§ **Working data**
◆ ◆ ◆ ◆
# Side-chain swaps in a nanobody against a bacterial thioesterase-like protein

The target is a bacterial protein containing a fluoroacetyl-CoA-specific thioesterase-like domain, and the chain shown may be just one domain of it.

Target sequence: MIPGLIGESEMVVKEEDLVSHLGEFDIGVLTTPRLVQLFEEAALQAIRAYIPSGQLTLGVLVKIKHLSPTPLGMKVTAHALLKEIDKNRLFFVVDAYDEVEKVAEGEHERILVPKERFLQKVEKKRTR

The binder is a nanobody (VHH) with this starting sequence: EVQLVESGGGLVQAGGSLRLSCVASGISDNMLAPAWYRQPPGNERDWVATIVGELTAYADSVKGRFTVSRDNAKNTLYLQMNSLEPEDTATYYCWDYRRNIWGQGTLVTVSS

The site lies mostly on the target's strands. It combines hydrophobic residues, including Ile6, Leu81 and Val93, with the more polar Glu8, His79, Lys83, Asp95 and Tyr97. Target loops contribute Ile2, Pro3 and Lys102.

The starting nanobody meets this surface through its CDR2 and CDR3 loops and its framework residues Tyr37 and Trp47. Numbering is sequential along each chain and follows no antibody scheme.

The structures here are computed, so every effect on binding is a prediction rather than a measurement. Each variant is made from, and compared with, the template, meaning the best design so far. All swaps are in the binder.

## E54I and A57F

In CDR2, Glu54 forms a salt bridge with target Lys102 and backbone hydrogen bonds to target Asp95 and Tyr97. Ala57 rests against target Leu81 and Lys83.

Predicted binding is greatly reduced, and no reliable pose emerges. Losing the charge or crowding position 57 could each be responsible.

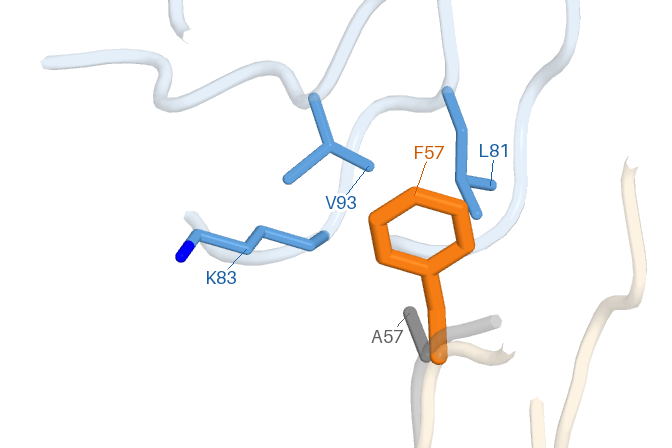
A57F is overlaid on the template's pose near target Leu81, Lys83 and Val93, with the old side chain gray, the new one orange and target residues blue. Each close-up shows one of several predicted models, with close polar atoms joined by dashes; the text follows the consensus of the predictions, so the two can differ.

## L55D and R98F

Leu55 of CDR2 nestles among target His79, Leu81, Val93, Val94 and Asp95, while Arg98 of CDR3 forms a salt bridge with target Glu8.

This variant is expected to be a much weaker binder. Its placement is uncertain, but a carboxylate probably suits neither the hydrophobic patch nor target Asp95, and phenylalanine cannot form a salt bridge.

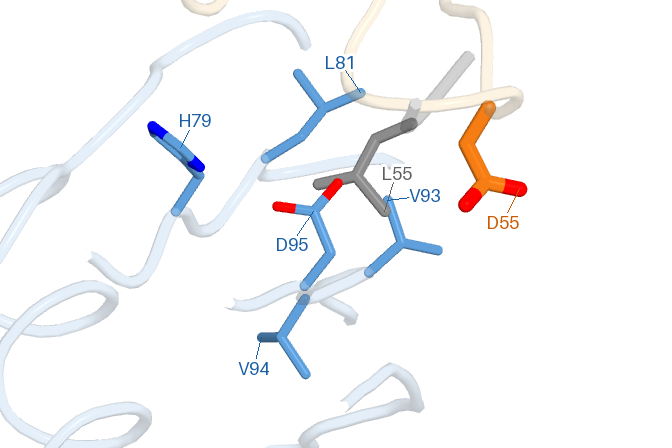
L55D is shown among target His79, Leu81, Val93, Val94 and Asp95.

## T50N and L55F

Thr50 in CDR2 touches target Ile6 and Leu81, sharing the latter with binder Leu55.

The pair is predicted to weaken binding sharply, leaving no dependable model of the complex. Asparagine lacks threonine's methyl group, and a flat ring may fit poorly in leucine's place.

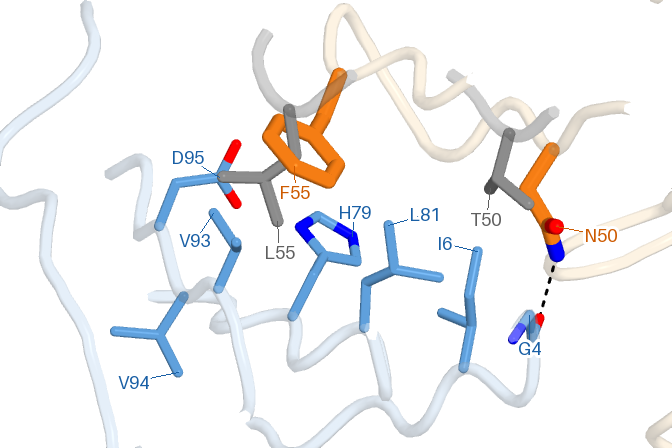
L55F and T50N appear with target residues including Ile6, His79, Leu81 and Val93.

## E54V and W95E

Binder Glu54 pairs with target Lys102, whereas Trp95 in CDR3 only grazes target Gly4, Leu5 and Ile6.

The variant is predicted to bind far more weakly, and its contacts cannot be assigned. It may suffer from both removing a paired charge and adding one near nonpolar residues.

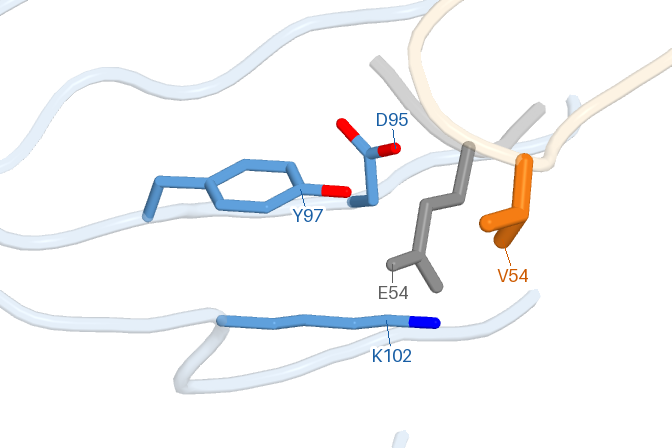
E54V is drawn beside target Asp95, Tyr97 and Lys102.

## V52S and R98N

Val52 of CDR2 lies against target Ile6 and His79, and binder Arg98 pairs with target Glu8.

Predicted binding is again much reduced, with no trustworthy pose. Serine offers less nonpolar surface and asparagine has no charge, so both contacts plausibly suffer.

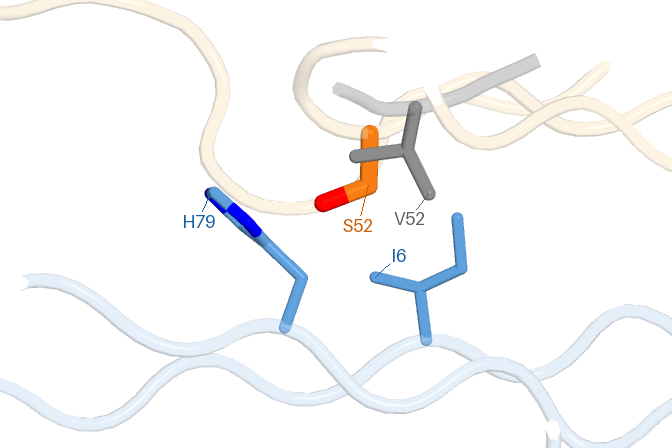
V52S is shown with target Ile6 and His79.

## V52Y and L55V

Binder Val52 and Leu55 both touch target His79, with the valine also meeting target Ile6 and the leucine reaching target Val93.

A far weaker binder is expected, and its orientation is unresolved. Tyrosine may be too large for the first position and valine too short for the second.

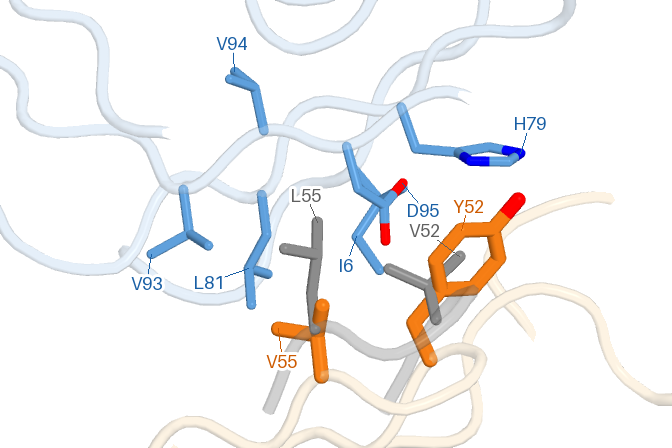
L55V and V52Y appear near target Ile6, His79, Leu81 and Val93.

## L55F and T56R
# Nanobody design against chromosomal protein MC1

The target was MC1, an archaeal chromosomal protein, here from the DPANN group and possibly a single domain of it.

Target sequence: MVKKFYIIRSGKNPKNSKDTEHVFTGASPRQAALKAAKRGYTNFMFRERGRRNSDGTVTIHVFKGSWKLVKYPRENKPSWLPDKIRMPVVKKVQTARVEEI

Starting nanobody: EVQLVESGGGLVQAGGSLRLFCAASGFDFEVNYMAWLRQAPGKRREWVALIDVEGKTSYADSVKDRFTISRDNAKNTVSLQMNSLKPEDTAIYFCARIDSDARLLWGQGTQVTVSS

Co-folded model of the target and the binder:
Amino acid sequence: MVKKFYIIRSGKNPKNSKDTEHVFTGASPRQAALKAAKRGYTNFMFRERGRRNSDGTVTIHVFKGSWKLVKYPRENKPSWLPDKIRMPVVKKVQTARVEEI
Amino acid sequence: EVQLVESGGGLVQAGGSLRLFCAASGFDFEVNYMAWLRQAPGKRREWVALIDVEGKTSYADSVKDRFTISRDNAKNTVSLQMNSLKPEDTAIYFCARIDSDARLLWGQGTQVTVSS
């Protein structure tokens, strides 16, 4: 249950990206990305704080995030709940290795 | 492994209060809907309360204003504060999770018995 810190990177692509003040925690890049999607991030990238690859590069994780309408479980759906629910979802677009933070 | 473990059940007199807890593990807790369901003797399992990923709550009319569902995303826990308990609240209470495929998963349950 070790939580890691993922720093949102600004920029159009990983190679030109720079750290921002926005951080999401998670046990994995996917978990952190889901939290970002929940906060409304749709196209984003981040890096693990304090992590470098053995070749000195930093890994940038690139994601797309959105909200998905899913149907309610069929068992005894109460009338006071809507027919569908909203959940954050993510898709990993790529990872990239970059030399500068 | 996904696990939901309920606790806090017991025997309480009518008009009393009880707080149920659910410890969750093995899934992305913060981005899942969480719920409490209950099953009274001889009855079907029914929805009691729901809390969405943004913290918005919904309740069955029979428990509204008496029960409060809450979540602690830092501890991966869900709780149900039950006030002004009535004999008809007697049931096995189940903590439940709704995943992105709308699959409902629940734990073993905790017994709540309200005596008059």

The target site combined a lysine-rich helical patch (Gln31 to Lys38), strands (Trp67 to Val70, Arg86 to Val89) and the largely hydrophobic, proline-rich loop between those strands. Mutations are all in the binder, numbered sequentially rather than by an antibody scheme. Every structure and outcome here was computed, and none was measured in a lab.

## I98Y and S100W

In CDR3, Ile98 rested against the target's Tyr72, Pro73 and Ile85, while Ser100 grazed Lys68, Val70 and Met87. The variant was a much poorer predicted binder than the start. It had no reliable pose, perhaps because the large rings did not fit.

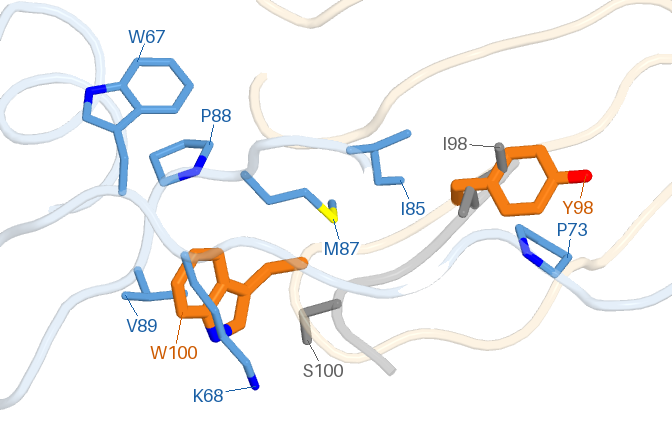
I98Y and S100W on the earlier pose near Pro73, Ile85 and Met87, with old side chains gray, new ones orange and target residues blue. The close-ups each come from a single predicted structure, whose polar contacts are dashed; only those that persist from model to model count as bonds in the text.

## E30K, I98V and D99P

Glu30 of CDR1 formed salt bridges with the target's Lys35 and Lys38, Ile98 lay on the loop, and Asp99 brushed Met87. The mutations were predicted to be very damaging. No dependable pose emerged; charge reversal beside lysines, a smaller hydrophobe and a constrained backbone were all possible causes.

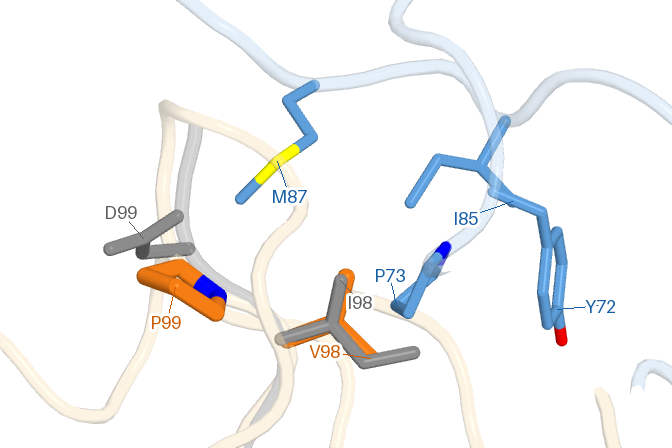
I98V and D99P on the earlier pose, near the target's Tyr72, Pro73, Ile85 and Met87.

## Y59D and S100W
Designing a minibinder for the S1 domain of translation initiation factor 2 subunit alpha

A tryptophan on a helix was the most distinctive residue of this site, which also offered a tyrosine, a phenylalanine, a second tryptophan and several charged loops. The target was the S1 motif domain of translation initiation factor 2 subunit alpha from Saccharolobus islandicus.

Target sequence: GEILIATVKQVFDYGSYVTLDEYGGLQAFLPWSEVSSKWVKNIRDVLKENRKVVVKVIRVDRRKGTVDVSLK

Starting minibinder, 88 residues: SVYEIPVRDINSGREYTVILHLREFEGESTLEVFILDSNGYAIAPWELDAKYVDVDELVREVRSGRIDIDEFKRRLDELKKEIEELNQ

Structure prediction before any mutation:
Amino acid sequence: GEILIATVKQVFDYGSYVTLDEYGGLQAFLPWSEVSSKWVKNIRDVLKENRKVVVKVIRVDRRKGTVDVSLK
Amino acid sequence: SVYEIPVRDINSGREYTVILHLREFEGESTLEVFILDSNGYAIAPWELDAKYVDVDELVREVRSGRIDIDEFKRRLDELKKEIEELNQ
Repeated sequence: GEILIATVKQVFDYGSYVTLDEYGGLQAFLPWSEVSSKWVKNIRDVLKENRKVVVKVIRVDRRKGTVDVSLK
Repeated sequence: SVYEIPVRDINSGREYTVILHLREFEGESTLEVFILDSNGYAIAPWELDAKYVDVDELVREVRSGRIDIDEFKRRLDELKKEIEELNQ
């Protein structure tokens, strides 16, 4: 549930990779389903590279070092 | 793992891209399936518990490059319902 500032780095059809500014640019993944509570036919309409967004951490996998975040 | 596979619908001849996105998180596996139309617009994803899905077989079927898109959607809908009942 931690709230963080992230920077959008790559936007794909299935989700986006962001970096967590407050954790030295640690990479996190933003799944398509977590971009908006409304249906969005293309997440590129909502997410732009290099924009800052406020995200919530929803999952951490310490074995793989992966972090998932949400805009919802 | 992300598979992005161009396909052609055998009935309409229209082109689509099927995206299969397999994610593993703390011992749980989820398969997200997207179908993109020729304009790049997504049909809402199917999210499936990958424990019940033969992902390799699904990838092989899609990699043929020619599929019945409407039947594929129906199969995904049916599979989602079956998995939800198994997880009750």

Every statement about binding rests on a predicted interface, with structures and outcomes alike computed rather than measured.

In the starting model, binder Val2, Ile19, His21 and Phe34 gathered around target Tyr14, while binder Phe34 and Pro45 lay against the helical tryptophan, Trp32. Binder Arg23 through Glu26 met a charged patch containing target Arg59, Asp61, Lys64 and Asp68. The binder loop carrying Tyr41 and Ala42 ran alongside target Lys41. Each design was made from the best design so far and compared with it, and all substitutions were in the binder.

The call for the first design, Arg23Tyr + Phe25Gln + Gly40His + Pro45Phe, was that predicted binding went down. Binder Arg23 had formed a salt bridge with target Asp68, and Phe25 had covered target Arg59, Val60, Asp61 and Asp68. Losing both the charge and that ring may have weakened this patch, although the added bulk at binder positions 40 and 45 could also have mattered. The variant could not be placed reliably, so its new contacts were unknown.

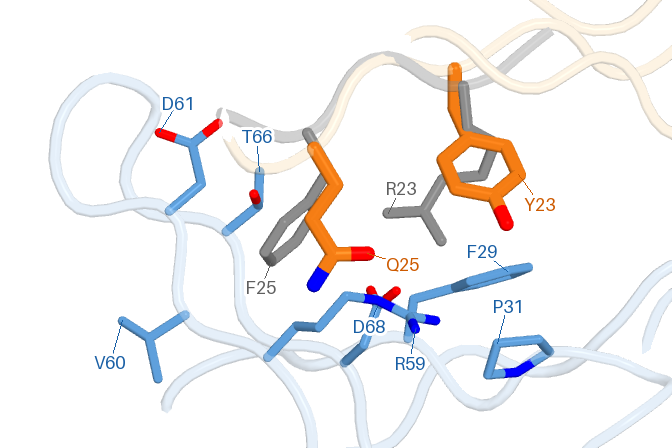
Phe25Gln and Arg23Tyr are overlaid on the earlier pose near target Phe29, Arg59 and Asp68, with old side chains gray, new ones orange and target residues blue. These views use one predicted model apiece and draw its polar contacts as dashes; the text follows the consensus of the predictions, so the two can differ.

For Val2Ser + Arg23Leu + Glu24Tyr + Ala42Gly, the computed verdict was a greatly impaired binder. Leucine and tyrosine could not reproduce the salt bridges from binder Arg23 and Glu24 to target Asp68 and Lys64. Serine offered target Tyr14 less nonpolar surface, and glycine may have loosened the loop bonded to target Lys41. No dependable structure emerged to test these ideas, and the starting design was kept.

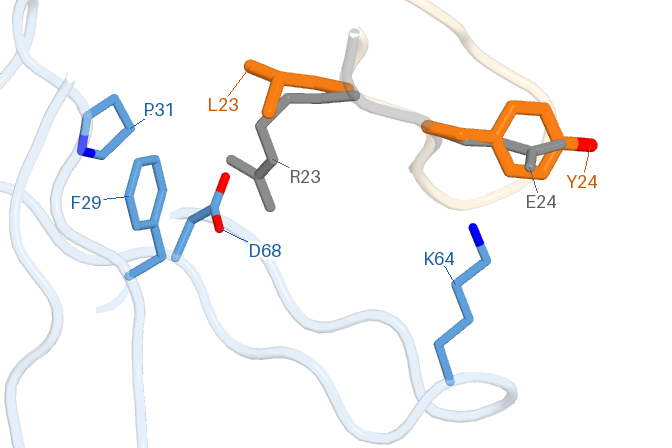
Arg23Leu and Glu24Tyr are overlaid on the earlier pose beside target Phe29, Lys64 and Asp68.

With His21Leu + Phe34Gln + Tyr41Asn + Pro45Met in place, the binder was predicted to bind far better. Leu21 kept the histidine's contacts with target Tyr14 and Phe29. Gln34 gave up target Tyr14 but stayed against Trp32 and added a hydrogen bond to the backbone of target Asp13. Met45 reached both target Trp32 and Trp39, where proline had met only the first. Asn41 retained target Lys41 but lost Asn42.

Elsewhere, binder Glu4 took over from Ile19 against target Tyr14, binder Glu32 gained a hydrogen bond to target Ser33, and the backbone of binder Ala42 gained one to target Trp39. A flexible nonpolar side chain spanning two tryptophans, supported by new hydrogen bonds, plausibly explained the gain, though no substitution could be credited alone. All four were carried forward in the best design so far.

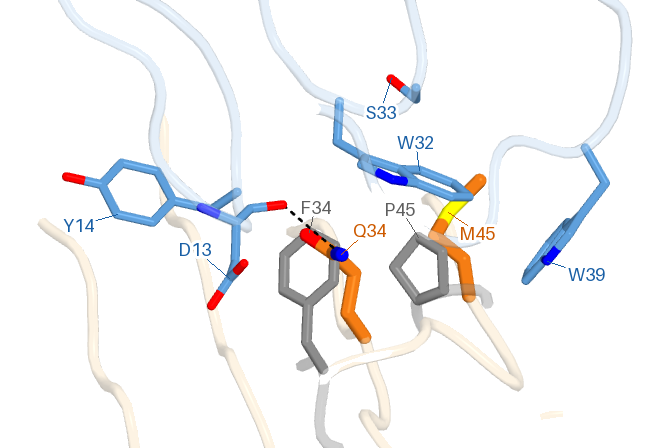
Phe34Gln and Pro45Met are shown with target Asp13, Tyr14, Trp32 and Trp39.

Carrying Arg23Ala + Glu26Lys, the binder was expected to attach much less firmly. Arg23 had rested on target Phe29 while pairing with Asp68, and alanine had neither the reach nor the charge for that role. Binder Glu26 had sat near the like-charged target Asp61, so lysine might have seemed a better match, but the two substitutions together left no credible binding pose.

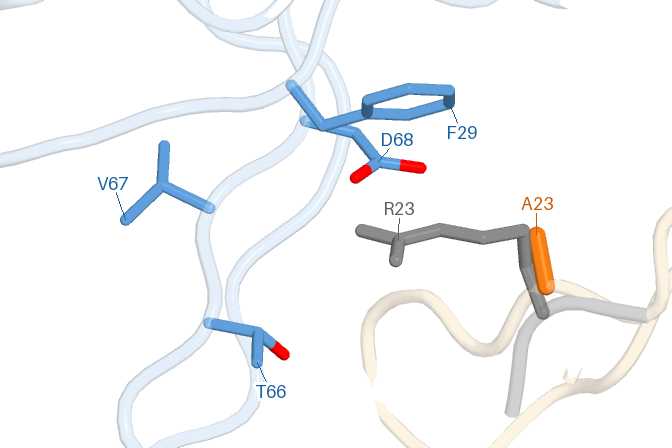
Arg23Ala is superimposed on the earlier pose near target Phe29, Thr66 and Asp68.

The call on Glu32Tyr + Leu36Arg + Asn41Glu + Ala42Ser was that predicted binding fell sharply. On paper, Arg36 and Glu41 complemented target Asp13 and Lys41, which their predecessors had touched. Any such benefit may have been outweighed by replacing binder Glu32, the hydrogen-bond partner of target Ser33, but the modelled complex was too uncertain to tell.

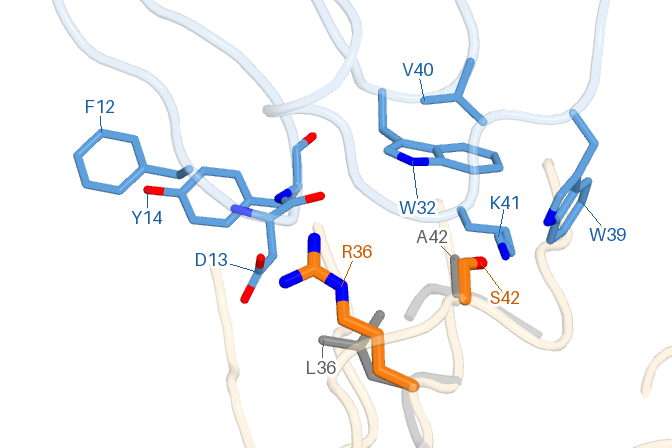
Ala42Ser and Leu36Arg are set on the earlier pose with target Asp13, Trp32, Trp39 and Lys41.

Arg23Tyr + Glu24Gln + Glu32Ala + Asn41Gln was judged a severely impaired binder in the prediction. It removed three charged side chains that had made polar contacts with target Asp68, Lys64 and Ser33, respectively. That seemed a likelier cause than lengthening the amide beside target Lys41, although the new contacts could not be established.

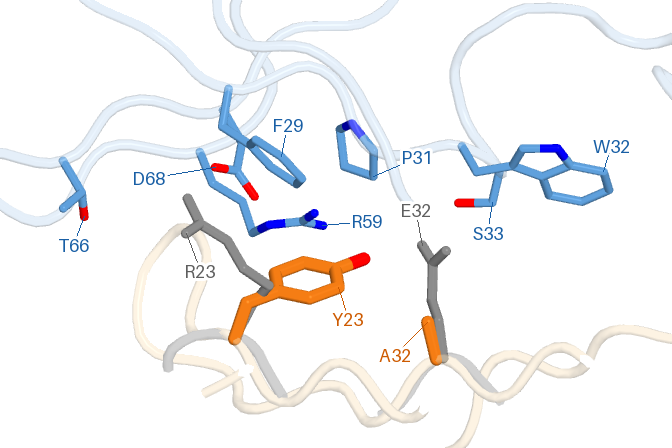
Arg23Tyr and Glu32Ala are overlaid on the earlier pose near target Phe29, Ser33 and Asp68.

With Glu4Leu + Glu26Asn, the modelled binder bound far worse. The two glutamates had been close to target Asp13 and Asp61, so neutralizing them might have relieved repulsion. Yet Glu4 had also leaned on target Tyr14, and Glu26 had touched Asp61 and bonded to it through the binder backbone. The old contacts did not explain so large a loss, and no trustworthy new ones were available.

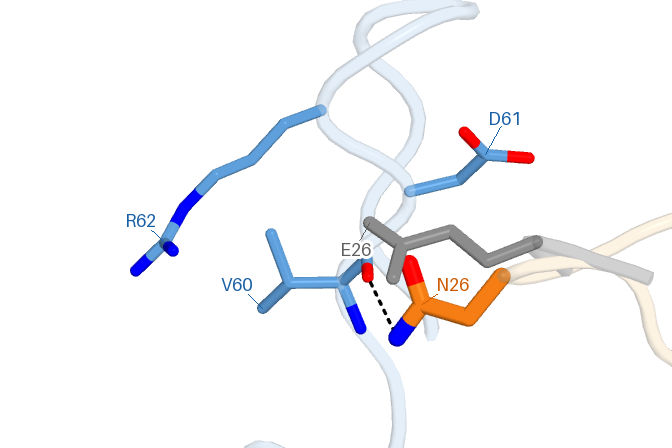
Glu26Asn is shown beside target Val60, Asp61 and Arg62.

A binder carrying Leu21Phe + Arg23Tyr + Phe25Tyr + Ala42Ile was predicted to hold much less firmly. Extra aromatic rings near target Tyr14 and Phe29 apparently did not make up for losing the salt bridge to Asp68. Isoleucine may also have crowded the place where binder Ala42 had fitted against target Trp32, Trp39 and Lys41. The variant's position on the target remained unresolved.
◆ ◆ ◆ ◆
§ **What is needed**
After locating the line that holds "Arg23Tyr + Glu24Gln", output exactly the lines from it through the last line of the material above, inclusive, without pictures.

§ **Result below**
Arg23Tyr + Glu24Gln + Glu32Ala + Asn41Gln was judged a severely impaired binder in the prediction. It removed three charged side chains that had made polar contacts with target Asp68, Lys64 and Ser33, respectively. That seemed a likelier cause than lengthening the amide beside target Lys41, although the new contacts could not be established.

Arg23Tyr and Glu32Ala are overlaid on the earlier pose near target Phe29, Ser33 and Asp68.

With Glu4Leu + Glu26Asn, the modelled binder bound far worse. The two glutamates had been close to target Asp13 and Asp61, so neutralizing them might have relieved repulsion. Yet Glu4 had also leaned on target Tyr14, and Glu26 had touched Asp61 and bonded to it through the binder backbone. The old contacts did not explain so large a loss, and no trustworthy new ones were available.

Glu26Asn is shown beside target Val60, Asp61 and Arg62.

A binder carrying Leu21Phe + Arg23Tyr + Phe25Tyr + Ala42Ile was predicted to hold much less firmly. Extra aromatic rings near target Tyr14 and Phe29 apparently did not make up for losing the salt bridge to Asp68. Isoleucine may also have crowded the place where binder Ala42 had fitted against target Trp32, Trp39 and Lys41. The variant's position on the target remained unresolved.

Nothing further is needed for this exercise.